> **Data records**
=-=-=

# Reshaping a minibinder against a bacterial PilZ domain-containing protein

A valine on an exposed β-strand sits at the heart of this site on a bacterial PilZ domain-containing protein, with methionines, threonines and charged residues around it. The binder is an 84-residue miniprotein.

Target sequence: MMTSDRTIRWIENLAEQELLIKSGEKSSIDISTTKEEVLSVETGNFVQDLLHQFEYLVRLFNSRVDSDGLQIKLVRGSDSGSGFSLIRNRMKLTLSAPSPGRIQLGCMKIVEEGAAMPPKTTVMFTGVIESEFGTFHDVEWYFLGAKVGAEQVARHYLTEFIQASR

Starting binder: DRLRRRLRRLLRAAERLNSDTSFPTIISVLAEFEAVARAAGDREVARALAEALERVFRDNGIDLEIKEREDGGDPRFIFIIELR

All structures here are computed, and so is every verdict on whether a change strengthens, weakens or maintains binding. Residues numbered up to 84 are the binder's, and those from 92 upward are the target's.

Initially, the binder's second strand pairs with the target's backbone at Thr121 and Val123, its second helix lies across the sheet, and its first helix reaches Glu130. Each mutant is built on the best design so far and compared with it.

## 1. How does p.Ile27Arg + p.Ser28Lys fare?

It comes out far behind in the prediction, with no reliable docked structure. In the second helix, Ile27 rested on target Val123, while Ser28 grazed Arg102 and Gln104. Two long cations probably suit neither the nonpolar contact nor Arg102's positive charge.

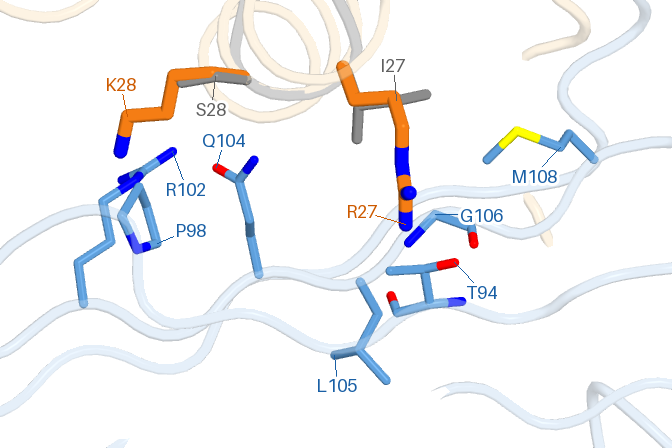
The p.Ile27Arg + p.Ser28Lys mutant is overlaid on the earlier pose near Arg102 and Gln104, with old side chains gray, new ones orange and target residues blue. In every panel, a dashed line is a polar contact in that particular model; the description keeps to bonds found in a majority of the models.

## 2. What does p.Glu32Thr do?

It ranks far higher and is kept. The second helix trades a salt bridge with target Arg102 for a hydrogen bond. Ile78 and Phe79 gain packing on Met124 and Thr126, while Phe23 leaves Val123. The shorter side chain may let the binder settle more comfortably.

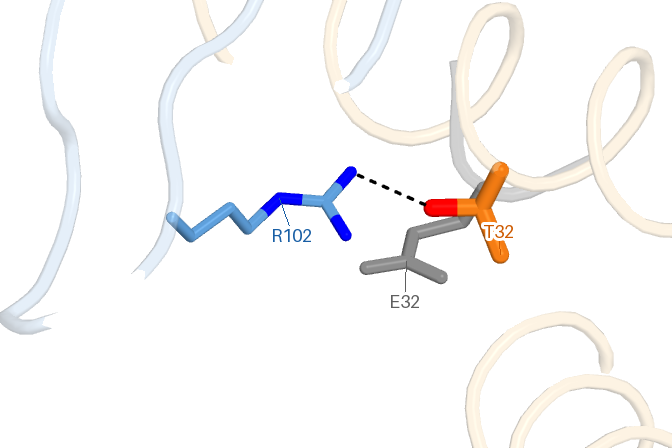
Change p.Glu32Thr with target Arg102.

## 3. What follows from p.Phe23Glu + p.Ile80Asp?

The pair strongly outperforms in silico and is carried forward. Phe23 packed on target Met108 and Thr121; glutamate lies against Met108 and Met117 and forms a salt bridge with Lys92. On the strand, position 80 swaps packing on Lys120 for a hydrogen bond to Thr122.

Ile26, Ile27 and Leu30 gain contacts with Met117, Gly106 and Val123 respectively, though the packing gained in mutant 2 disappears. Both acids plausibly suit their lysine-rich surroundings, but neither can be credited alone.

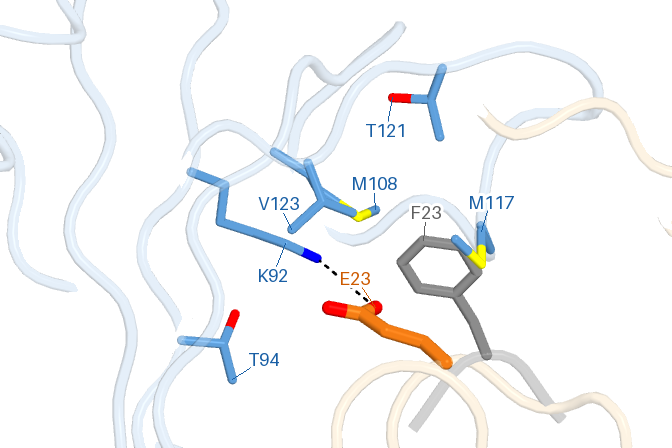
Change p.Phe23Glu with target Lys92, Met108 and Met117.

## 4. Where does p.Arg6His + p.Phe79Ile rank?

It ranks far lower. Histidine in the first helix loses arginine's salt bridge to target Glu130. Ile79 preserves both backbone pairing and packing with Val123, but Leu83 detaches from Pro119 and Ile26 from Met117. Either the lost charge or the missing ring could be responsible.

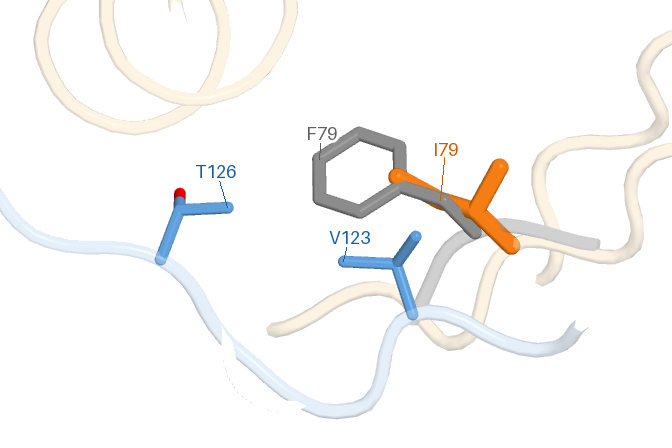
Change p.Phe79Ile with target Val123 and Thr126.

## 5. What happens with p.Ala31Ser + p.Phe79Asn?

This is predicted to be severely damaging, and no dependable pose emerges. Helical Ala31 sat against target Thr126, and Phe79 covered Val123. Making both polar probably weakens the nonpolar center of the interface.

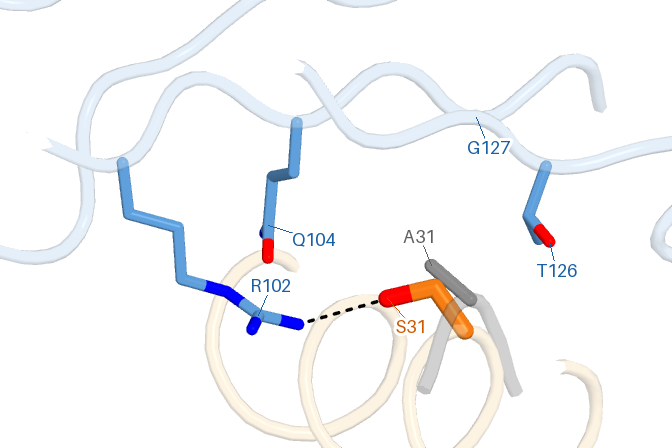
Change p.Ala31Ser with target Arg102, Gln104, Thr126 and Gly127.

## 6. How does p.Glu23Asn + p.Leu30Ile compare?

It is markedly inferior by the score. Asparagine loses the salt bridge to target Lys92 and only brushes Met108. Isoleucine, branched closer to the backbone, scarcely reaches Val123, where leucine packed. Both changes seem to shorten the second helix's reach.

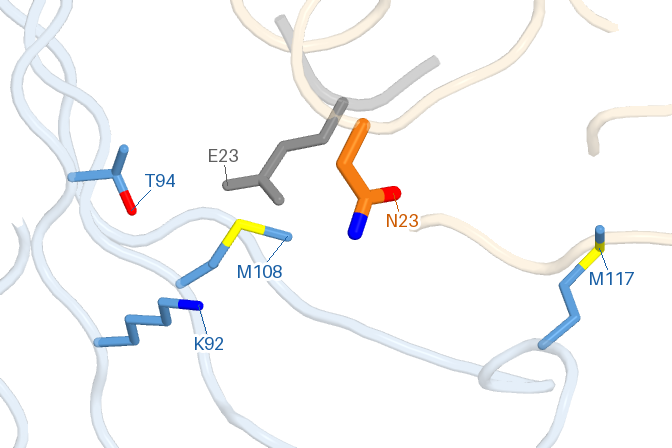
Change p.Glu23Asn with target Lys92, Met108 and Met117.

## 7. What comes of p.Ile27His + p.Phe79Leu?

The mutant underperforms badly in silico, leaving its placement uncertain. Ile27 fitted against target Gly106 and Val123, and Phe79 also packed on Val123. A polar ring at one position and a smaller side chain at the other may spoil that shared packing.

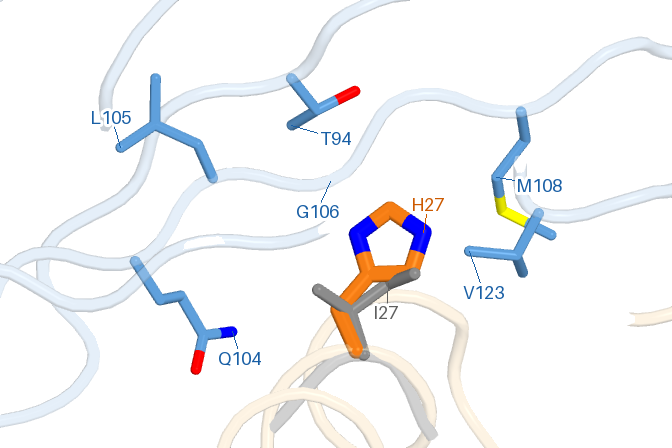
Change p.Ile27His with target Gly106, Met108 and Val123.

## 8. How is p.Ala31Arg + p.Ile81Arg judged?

=-=-=

> **Your objective**
Output each record precisely as it appears, and drop every picture.

> **Written response**
# Reshaping a minibinder against a bacterial PilZ domain-containing protein

A valine on an exposed β-strand sits at the heart of this site on a bacterial PilZ domain-containing protein, with methionines, threonines and charged residues around it. The binder is an 84-residue miniprotein.

Target sequence: MMTSDRTIRWIENLAEQELLIKSGEKSSIDISTTKEEVLSVETGNFVQDLLHQFEYLVRLFNSRVDSDGLQIKLVRGSDSGSGFSLIRNRMKLTLSAPSPGRIQLGCMKIVEEGAAMPPKTTVMFTGVIESEFGTFHDVEWYFLGAKVGAEQVARHYLTEFIQASR

Starting binder: DRLRRRLRRLLRAAERLNSDTSFPTIISVLAEFEAVARAAGDREVARALAEALERVFRDNGIDLEIKEREDGGDPRFIFIIELR

All structures here are computed, and so is every verdict on whether a change strengthens, weakens or maintains binding. Residues numbered up to 84 are the binder's, and those from 92 upward are the target's.

Initially, the binder's second strand pairs with the target's backbone at Thr121 and Val123, its second helix lies across the sheet, and its first helix reaches Glu130. Each mutant is built on the best design so far and compared with it.

## 1. How does p.Ile27Arg + p.Ser28Lys fare?

It comes out far behind in the prediction, with no reliable docked structure. In the second helix, Ile27 rested on target Val123, while Ser28 grazed Arg102 and Gln104. Two long cations probably suit neither the nonpolar contact nor Arg102's positive charge.

The p.Ile27Arg + p.Ser28Lys mutant is overlaid on the earlier pose near Arg102 and Gln104, with old side chains gray, new ones orange and target residues blue. In every panel, a dashed line is a polar contact in that particular model; the description keeps to bonds found in a majority of the models.

## 2. What does p.Glu32Thr do?

It ranks far higher and is kept. The second helix trades a salt bridge with target Arg102 for a hydrogen bond. Ile78 and Phe79 gain packing on Met124 and Thr126, while Phe23 leaves Val123. The shorter side chain may let the binder settle more comfortably.

Change p.Glu32Thr with target Arg102.

## 3. What follows from p.Phe23Glu + p.Ile80Asp?

The pair strongly outperforms in silico and is carried forward. Phe23 packed on target Met108 and Thr121; glutamate lies against Met108 and Met117 and forms a salt bridge with Lys92. On the strand, position 80 swaps packing on Lys120 for a hydrogen bond to Thr122.

Ile26, Ile27 and Leu30 gain contacts with Met117, Gly106 and Val123 respectively, though the packing gained in mutant 2 disappears. Both acids plausibly suit their lysine-rich surroundings, but neither can be credited alone.

Change p.Phe23Glu with target Lys92, Met108 and Met117.

## 4. Where does p.Arg6His + p.Phe79Ile rank?

It ranks far lower. Histidine in the first helix loses arginine's salt bridge to target Glu130. Ile79 preserves both backbone pairing and packing with Val123, but Leu83 detaches from Pro119 and Ile26 from Met117. Either the lost charge or the missing ring could be responsible.

Change p.Phe79Ile with target Val123 and Thr126.

## 5. What happens with p.Ala31Ser + p.Phe79Asn?

This is predicted to be severely damaging, and no dependable pose emerges. Helical Ala31 sat against target Thr126, and Phe79 covered Val123. Making both polar probably weakens the nonpolar center of the interface.

Change p.Ala31Ser with target Arg102, Gln104, Thr126 and Gly127.

## 6. How does p.Glu23Asn + p.Leu30Ile compare?

It is markedly inferior by the score. Asparagine loses the salt bridge to target Lys92 and only brushes Met108. Isoleucine, branched closer to the backbone, scarcely reaches Val123, where leucine packed. Both changes seem to shorten the second helix's reach.

Change p.Glu23Asn with target Lys92, Met108 and Met117.

## 7. What comes of p.Ile27His + p.Phe79Leu?

The mutant underperforms badly in silico, leaving its placement uncertain. Ile27 fitted against target Gly106 and Val123, and Phe79 also packed on Val123. A polar ring at one position and a smaller side chain at the other may spoil that shared packing.

Change p.Ile27His with target Gly106, Met108 and Val123.

## 8. How is p.Ala31Arg + p.Ile81Arg judged?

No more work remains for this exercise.